The Rice Thresher
- Type: Student newspaper
- Format: Tabloid
- School: Rice University
- Editor-in-chief: James Cancelarich
- Founded: 1916
- Headquarters: Houston, Texas
- Website: ricethresher.org
- Free online archives: texashistory.unt.edu/explore/titles/t02888/ (1916–2012)

= The Rice Thresher =

Student newspaper

The Rice Thresher is the weekly student newspaper of Rice University in Houston, Texas. It was first published in 1916. It has an estimated circulation of 3,000 and is distributed throughout the university and its surrounding areas.

The Thresher has won numerous awards from journalism organizations like the Society of Professional Journalists, Texas Intercollegiate Press Association, the College Media Association (CMA), and the Associated Collegiate Press (ACP), including Best Newspaper for a 4-year University under 5,000 from CMA (2016, 2018, 2019, 2020, 2022), two All-American ratings from ACP (2009–2010, 1995–1996), and four Newspaper Pacemaker Finalist Awards (2018, 2017, 2003, 2000). In 2019, the Thresher was named the 2nd best college newspaper in the United States by the Princeton Review, up from 3rd best in 2018 and 12th best in 2017.

The Thresher runs on a six-figure annual budget, employs over 100 staffers, and is distributed each Wednesday of the school year with the exception of examinations periods and holidays. The paper is separated into six sections: News, Opinion, Features, Arts and Entertainment, Sports, and the satirical Backpage.

== History ==
The Rice Thresher was the first student publication to be formed at the Rice Institute despite it appearing in the fourth academic year (1915–1916). In the fall of 1915, three literary societies - the Elizabeth Baldwin (female), the Owl (male), and the Riceonian (male) - elected three members each to serve on a committee to organize the paper. The committee then selected the founding editorial board, composed entirely of committee members plus two additional students. On Saturday, January 15, 1916, the first issue of the then-bi-weekly Thresher was published under the guidance of editor-in-chief William M. Standish.

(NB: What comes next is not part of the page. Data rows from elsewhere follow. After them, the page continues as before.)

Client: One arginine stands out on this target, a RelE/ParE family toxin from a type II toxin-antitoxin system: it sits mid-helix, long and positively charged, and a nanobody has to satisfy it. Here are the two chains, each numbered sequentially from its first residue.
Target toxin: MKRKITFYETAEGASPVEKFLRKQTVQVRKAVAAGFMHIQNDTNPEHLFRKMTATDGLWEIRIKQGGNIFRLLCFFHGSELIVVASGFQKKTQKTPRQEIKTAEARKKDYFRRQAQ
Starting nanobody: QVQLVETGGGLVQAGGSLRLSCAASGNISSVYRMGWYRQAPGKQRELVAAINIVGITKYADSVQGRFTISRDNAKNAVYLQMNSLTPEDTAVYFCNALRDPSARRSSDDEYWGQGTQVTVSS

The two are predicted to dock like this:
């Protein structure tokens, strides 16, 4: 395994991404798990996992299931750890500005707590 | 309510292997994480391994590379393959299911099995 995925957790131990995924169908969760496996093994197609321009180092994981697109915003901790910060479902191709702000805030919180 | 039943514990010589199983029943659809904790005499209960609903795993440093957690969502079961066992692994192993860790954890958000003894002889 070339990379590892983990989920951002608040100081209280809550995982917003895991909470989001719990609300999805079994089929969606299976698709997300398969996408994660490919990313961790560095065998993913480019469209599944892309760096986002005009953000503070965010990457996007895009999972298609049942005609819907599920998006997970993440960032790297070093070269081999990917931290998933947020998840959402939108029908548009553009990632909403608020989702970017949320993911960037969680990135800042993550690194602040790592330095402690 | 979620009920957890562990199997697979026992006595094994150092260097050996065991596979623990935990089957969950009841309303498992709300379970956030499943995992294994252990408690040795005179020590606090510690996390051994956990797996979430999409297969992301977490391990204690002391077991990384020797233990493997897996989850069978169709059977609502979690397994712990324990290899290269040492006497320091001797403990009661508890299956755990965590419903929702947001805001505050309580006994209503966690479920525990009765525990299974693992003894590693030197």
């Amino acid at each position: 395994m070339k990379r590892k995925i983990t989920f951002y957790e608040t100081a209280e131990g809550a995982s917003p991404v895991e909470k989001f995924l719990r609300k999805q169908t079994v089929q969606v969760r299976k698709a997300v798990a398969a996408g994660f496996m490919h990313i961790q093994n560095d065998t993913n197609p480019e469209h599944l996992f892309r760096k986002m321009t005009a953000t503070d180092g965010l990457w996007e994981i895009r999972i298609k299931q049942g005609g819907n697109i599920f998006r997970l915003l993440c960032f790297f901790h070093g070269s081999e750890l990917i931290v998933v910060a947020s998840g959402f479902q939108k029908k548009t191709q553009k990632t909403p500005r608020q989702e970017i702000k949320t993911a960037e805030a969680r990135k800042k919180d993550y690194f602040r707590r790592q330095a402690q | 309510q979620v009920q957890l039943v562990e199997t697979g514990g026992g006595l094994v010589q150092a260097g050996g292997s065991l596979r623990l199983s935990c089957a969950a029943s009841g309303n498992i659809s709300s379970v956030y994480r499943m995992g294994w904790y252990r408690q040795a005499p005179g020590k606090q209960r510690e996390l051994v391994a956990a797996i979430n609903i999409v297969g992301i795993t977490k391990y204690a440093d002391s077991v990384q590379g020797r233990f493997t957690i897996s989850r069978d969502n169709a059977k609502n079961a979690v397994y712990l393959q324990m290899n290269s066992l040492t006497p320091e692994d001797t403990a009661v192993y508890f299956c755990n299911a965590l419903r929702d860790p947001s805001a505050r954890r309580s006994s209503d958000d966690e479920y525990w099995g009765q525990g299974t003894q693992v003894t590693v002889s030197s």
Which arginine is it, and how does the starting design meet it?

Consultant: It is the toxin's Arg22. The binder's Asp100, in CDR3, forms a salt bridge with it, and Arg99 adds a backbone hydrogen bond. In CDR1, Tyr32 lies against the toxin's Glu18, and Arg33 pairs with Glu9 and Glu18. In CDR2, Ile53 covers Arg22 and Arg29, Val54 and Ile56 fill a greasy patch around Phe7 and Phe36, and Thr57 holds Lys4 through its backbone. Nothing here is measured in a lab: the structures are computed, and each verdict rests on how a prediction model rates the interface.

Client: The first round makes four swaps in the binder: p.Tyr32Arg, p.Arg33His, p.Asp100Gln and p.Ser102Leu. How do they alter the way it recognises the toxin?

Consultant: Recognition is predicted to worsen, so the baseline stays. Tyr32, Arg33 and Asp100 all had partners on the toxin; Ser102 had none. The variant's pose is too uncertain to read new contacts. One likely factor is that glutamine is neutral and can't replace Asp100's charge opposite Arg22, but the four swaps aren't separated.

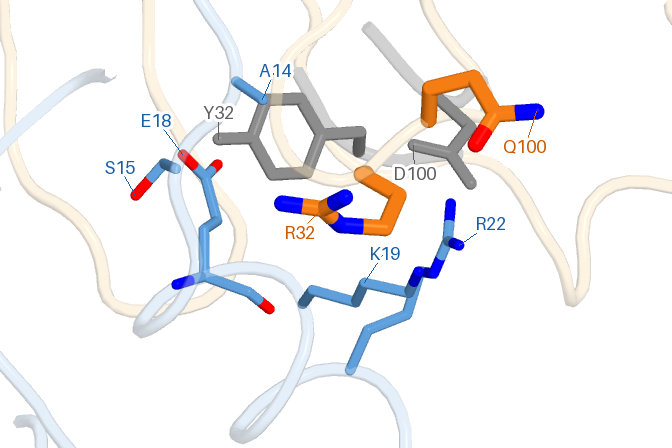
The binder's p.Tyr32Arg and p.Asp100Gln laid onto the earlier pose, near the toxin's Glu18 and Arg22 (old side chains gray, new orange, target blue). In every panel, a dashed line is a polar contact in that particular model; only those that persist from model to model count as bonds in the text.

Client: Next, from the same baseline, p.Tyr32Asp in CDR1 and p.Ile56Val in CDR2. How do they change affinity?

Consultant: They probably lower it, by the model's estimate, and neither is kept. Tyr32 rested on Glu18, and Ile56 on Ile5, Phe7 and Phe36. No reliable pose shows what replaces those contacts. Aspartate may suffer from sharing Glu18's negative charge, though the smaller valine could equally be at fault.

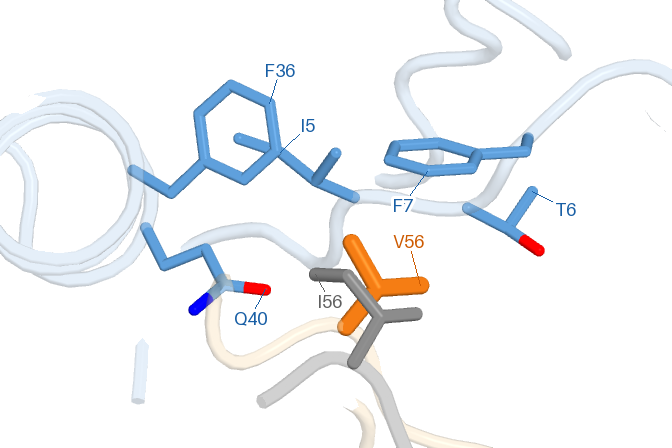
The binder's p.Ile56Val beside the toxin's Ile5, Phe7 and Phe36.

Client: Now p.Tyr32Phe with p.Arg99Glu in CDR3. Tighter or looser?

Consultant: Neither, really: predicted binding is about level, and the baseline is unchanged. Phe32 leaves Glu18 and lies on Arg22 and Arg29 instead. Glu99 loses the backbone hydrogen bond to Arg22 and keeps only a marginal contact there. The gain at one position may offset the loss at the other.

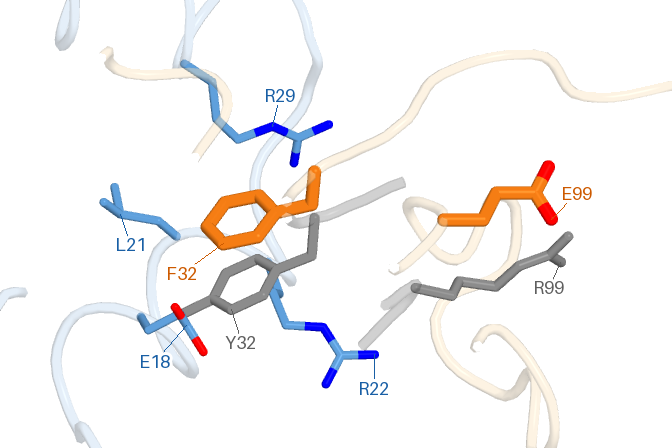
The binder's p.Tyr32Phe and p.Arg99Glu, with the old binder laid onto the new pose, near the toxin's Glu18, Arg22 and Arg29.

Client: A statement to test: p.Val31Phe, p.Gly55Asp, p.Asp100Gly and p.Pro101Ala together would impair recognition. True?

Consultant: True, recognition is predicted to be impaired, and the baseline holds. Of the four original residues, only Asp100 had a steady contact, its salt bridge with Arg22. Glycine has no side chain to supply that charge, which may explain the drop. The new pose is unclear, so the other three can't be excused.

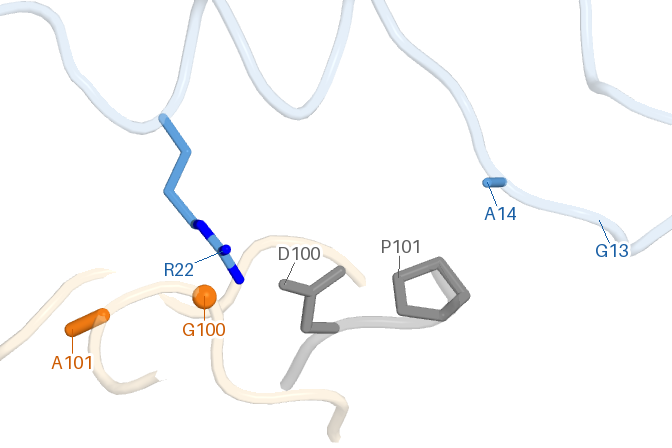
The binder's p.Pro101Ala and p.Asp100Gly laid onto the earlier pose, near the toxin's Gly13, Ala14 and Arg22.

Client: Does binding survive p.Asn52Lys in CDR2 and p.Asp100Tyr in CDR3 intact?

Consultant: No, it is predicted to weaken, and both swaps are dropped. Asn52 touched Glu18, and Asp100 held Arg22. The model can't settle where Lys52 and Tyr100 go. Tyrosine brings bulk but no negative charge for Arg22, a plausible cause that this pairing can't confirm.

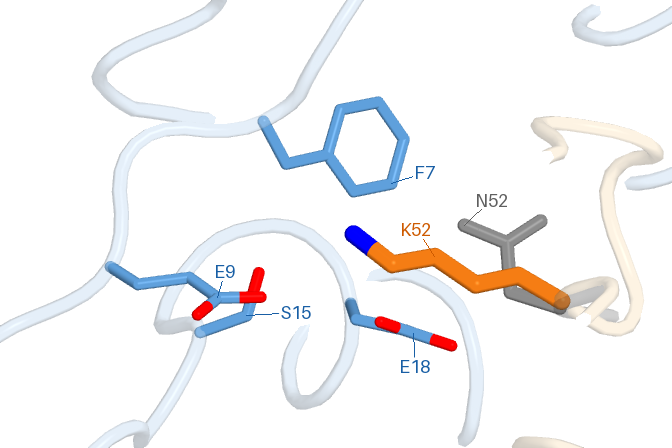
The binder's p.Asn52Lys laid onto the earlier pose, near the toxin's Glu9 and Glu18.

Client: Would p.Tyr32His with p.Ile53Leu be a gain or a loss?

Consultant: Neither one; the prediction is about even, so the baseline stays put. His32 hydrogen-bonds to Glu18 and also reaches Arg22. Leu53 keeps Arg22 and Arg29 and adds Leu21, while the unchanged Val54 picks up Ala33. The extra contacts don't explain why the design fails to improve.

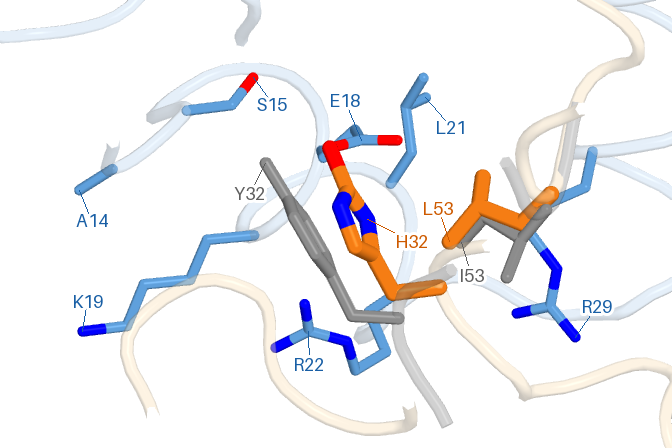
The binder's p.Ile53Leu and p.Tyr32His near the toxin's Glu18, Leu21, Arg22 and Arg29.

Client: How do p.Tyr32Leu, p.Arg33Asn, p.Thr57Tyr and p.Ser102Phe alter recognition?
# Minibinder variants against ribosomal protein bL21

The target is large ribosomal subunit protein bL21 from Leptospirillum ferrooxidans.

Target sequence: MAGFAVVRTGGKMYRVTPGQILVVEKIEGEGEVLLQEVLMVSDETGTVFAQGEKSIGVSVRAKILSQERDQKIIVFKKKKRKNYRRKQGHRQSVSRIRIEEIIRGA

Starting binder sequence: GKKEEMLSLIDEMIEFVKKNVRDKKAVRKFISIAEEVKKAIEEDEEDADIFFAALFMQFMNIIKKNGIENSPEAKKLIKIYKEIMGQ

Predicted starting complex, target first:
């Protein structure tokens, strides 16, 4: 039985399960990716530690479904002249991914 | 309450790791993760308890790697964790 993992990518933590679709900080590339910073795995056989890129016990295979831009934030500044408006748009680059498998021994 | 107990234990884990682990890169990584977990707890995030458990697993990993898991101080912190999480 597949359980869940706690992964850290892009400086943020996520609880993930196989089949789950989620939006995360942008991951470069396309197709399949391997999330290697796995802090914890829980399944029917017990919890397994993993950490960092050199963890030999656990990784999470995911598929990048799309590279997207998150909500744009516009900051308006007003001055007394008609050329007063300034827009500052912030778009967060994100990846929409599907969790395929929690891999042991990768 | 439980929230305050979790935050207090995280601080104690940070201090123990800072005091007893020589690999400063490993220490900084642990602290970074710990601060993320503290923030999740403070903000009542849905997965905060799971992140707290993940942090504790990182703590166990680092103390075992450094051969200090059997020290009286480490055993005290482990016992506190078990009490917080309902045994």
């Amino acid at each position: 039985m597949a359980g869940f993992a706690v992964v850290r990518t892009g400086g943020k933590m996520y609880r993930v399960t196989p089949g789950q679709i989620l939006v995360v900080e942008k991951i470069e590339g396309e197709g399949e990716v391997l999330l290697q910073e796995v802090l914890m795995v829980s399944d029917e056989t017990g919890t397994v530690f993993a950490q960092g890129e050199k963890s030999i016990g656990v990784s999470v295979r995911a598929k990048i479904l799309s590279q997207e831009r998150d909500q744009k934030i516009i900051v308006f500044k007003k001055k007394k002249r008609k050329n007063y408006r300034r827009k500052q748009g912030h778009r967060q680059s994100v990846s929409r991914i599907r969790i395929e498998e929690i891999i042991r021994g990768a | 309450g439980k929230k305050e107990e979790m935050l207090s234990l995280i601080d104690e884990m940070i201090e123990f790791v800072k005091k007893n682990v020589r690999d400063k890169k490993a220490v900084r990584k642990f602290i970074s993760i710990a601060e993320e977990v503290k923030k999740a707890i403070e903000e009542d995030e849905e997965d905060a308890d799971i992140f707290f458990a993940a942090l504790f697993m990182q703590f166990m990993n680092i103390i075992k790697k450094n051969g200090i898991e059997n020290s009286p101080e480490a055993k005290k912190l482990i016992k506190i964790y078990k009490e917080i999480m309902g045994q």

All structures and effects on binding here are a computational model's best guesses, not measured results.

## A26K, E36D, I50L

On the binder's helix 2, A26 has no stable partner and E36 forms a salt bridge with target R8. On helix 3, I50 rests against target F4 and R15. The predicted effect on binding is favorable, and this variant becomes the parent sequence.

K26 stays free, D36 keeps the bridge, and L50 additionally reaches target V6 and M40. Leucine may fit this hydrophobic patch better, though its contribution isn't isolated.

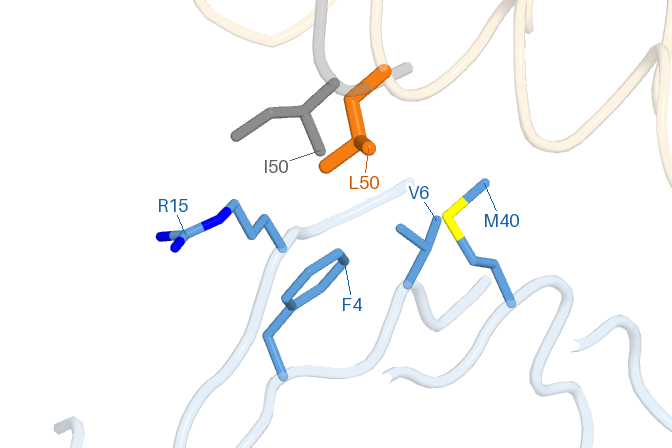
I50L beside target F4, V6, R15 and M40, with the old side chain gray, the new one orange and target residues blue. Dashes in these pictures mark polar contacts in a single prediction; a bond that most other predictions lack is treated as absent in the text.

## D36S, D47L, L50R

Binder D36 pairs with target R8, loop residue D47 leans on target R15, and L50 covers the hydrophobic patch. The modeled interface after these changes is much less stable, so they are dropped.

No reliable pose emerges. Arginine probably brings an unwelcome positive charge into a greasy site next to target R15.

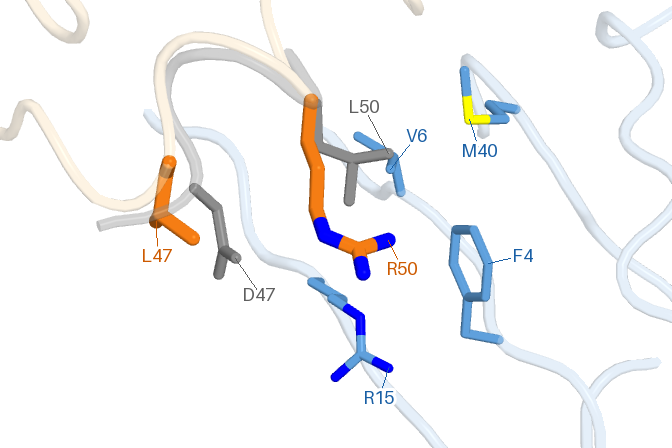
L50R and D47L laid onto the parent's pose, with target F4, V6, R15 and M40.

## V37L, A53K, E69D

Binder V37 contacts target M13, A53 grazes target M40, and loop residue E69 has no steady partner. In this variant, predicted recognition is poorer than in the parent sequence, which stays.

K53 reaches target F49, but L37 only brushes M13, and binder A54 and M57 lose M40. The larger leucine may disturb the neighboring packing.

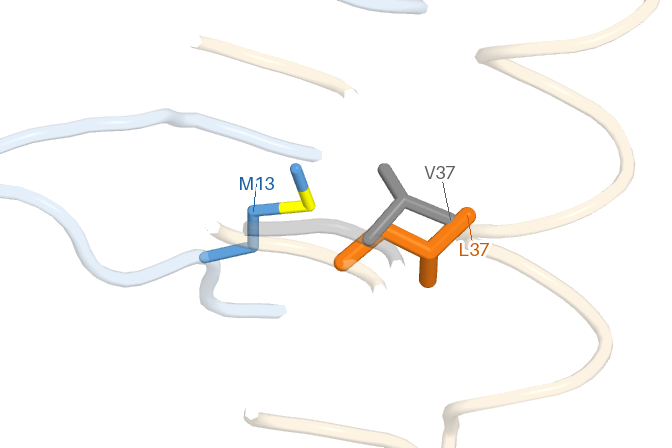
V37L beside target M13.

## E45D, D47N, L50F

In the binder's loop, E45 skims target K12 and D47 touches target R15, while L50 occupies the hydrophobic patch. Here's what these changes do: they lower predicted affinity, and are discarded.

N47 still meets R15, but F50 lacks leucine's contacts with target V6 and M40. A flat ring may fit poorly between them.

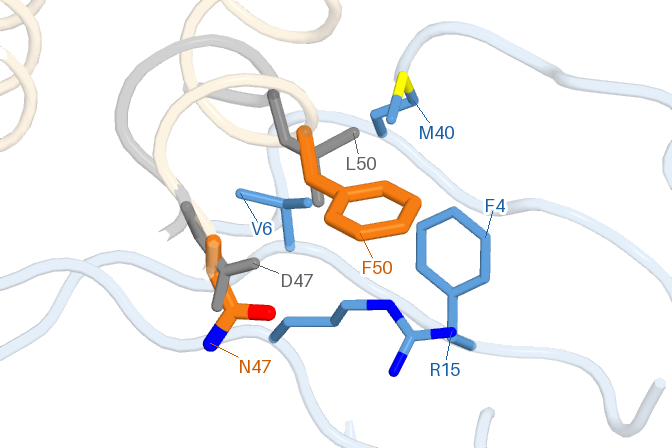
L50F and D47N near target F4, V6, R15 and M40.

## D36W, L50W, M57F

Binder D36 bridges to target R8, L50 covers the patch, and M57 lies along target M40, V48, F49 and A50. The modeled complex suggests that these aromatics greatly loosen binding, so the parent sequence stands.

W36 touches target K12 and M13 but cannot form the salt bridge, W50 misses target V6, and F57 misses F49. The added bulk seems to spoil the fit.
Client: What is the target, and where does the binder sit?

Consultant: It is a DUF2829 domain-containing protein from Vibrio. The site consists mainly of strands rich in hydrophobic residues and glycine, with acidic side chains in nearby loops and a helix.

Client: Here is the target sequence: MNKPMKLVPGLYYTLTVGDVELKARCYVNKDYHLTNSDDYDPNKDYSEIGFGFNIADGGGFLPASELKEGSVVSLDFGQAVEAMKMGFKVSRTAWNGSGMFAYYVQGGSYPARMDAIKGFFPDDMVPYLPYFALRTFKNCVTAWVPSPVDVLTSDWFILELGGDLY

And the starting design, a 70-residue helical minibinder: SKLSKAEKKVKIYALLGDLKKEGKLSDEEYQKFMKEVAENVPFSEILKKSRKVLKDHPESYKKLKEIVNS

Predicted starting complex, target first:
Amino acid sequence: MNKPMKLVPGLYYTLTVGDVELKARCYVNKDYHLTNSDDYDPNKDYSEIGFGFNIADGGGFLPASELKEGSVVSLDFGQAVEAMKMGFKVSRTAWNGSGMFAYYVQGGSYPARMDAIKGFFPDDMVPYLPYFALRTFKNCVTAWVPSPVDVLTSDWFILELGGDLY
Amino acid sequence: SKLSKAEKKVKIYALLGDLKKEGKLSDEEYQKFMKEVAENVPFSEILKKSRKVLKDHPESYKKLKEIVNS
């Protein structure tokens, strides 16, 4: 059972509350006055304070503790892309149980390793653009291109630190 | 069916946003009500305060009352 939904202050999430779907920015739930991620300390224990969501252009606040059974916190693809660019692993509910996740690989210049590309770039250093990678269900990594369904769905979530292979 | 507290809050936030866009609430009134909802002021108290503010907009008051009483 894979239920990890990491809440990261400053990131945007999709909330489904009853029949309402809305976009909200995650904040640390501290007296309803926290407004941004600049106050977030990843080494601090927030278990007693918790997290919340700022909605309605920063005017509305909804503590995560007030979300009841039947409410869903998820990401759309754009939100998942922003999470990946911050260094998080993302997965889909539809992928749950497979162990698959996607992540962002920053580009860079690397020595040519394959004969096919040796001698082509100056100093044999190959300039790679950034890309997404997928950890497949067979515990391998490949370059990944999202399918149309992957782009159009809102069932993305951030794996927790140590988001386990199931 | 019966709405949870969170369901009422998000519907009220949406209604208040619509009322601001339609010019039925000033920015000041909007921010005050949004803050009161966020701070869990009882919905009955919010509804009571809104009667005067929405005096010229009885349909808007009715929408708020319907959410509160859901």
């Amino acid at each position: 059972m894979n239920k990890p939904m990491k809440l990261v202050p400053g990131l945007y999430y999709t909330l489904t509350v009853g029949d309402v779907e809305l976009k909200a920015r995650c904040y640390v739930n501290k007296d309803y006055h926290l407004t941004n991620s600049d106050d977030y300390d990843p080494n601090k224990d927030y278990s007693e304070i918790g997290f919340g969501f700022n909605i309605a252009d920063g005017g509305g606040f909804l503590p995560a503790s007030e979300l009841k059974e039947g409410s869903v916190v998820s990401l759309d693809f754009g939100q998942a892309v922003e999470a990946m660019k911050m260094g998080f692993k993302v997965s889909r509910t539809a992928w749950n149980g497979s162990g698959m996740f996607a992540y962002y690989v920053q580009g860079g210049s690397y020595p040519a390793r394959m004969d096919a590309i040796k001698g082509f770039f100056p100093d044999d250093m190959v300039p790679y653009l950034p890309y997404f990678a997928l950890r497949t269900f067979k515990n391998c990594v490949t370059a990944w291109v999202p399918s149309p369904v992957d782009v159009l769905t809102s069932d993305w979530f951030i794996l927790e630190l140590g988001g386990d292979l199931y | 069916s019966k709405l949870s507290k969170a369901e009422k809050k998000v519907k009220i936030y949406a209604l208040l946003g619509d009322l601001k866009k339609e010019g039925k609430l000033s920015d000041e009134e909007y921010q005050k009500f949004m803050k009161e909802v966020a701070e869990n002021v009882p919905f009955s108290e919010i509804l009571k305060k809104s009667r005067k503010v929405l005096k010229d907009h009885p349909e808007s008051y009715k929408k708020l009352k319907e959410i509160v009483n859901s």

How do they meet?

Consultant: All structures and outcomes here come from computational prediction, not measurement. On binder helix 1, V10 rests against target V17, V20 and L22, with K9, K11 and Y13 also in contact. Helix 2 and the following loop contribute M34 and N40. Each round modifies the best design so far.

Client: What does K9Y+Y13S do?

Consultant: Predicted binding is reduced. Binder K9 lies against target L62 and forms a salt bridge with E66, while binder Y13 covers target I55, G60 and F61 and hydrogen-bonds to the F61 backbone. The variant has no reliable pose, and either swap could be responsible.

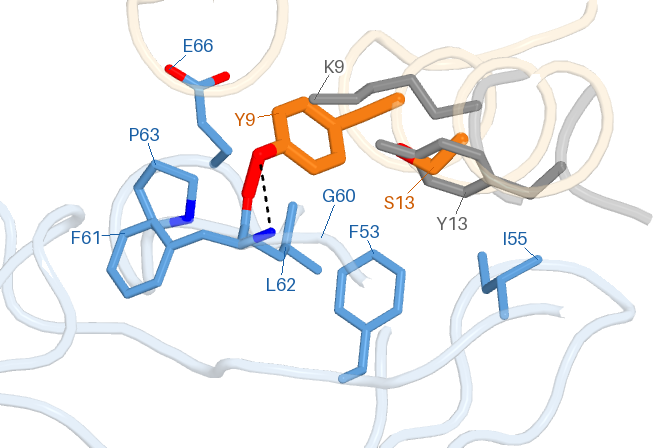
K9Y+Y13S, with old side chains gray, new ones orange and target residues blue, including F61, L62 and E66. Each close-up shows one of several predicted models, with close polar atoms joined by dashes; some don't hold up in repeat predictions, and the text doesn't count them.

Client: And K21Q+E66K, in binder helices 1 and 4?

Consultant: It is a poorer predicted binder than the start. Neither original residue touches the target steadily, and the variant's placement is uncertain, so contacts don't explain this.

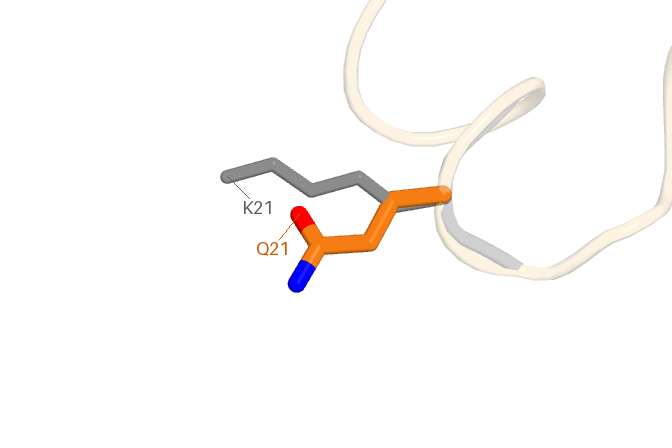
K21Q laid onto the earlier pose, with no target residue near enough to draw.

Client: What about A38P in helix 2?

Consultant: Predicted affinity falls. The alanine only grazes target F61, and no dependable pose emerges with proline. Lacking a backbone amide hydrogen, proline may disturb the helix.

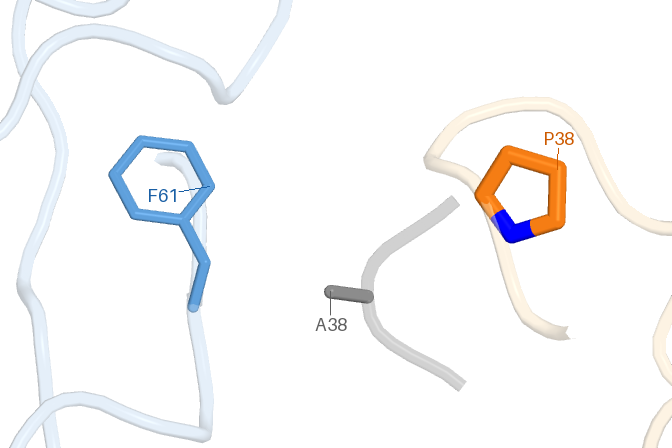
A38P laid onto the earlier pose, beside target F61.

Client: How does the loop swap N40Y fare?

In 1918, two seminal events occurred to transform the Thresher into its modern iteration. First, a voluntary blanket tax was established for publications and sports events. The voluntary tax provided the Thresher $1.50 from each student who paid, and the now mandatory blanket tax remains the backbone of Thresher finances to this day. Second, in May 1918, the Thresher and all other student organizations were transferred under the purview of the newly-formed Student Association, inaugurating a system whereby the leadership of the paper would be elected by the student body along with the Campanile leadership and other student officers. During a divisive May 1918 election, students who had paid their blanket tax elected John T. Rather editor in chief and T. J. Burnett managing editor. However, no issues were published during Rather's stewardship, owing to a suspension of student activities until the end of World War I. Post-war, a second Student Association election was held in January 1919 and installed Joe R. Shannon as editor in chief, Paul Frederick Bobb as managing editor, and Graham Peck as business manager, resulting in the first issue of the new era on February 6, 1919. From this issue forward, the Thresher has published weekly with a few deviations. Over the years, the sections, masthead, offices elected, page dimensions, and number of pages have fluctuated, but the modern Thresher was born in 1918.

The Thresher has stopped printing twice before: once during World War I, and once during the spring of 2020 due to the COVID-19 pandemic, during which most students were asked to leave campus for fear of infection.